L’affiche le tenta également et une de ses dernières œuvres est l’affiche touristique « Périgord » éditée chez FANLAC.

 

Ses talents de peintre furent mis en valeur et reconnus dans de nombreuses expositions, dont les principales sont : Soissons, Le Havre (1923), Dunkerque (1925), Périgueux, Limoges (1942), Société des Artistes Indépendants de Paris depuis 1925, et chaque année depuis cette date, Société des Artistes Normands à Rouen (de 1952 à 1955), à « l’Atelier » de Bordeaux (depuis 1952), Salon Annuel des Beaux-Arts de la Dordogne (dont il est Président d’Honneur), Salon de Brantôme, Sarlat…. Julien SARABEN exposa aussi, dès leur création, aux « Indépendants Bordelais » de 1927 à 1939.

 

Ces quelques dates sont les principaux jalons d’une carrière féconde, celle d’un artiste qui ne triche jamais avec l’art, et dont la technique fut toujours mise au service de la sensibilité et de la poésie.

 

 

 

4.

 

On peut signaler enfin que Julien SARABEN est Chevalier de la Légion d’Honneur, Officier des Palmes Académiques.
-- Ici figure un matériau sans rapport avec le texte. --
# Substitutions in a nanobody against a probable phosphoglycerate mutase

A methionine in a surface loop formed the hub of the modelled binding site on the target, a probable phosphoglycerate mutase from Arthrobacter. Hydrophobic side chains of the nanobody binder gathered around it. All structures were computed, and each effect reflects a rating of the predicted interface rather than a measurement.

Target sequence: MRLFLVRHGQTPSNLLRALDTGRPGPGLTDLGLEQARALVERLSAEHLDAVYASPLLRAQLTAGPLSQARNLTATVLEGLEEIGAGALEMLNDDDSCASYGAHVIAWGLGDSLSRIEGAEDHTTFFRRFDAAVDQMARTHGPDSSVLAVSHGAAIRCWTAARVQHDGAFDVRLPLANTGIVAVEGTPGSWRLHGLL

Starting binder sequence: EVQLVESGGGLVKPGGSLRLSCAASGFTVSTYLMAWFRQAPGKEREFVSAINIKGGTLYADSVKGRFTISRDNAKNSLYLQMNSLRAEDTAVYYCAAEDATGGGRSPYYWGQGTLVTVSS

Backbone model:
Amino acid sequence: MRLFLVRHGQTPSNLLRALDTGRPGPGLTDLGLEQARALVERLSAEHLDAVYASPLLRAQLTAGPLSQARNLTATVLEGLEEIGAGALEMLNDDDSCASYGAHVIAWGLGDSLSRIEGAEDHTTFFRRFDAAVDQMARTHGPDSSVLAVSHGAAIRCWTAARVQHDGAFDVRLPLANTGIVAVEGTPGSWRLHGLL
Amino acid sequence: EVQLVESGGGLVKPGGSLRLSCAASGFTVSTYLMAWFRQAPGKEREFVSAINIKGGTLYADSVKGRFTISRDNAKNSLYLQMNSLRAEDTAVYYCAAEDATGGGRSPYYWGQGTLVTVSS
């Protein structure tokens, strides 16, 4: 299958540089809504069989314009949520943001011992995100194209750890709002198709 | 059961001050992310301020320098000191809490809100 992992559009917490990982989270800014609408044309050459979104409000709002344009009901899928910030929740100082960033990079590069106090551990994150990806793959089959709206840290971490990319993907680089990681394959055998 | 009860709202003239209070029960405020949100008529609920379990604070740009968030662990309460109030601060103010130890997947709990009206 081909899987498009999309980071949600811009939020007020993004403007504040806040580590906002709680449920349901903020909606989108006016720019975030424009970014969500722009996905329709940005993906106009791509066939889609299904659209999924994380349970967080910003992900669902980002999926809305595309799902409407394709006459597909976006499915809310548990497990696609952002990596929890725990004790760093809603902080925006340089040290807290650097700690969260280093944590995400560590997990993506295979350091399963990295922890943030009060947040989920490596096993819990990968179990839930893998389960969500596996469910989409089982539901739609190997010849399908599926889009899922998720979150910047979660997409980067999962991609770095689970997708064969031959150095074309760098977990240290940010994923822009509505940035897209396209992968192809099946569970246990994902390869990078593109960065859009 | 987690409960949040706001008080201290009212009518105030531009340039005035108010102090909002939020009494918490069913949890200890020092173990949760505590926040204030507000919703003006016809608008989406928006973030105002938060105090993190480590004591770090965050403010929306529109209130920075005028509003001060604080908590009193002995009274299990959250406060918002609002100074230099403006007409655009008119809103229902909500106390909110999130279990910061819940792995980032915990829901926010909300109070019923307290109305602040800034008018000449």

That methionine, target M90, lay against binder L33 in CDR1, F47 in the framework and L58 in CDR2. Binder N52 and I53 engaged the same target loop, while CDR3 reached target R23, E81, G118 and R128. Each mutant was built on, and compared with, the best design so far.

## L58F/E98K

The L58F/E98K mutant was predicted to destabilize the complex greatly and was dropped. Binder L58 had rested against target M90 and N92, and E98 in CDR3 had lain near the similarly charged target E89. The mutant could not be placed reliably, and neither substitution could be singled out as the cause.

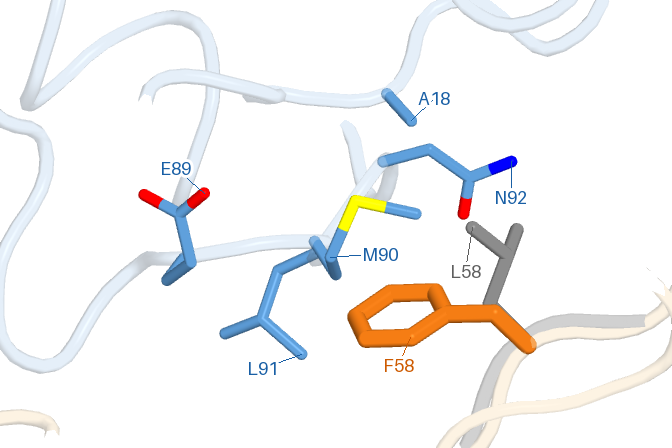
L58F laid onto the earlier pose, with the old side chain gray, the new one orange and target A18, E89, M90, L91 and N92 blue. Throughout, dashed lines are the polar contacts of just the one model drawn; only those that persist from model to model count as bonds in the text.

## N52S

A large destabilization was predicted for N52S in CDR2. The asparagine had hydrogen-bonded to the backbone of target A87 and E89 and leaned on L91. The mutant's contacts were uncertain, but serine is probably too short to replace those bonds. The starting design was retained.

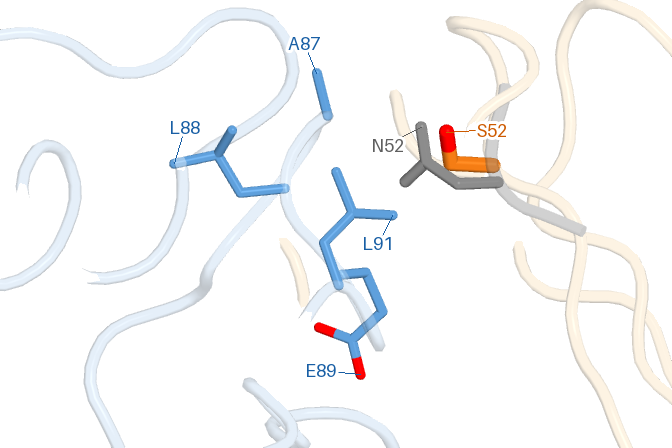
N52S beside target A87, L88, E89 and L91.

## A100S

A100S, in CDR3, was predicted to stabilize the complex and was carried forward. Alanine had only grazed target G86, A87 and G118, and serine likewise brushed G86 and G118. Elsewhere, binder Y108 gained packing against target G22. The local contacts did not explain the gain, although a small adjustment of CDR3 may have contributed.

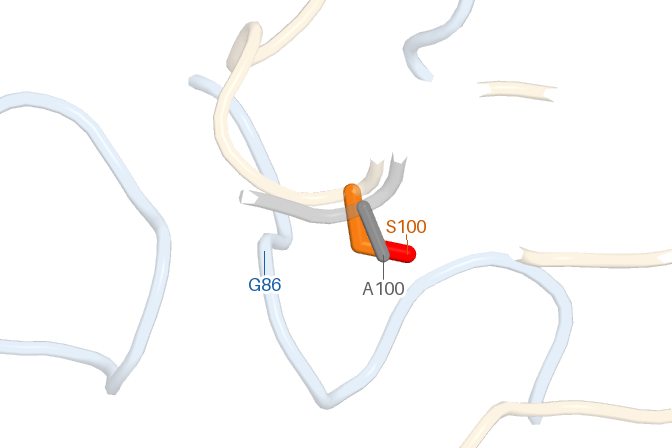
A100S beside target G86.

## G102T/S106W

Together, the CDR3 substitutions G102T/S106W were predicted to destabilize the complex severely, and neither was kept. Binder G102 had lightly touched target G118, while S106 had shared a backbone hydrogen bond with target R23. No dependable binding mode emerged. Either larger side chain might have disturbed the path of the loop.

Sa biographie est dans le « Who’s Who  in France ».

 

Si l’on devait adresser à Julien SARABEN des remerciements, on lui rendrait hommage pour sa large contribution à l’Art, et pour ce qu’il a généreusement donné à ses nombreux élèves qui gardent de lui un souvenir qui n’est pas prêt de s’effacer.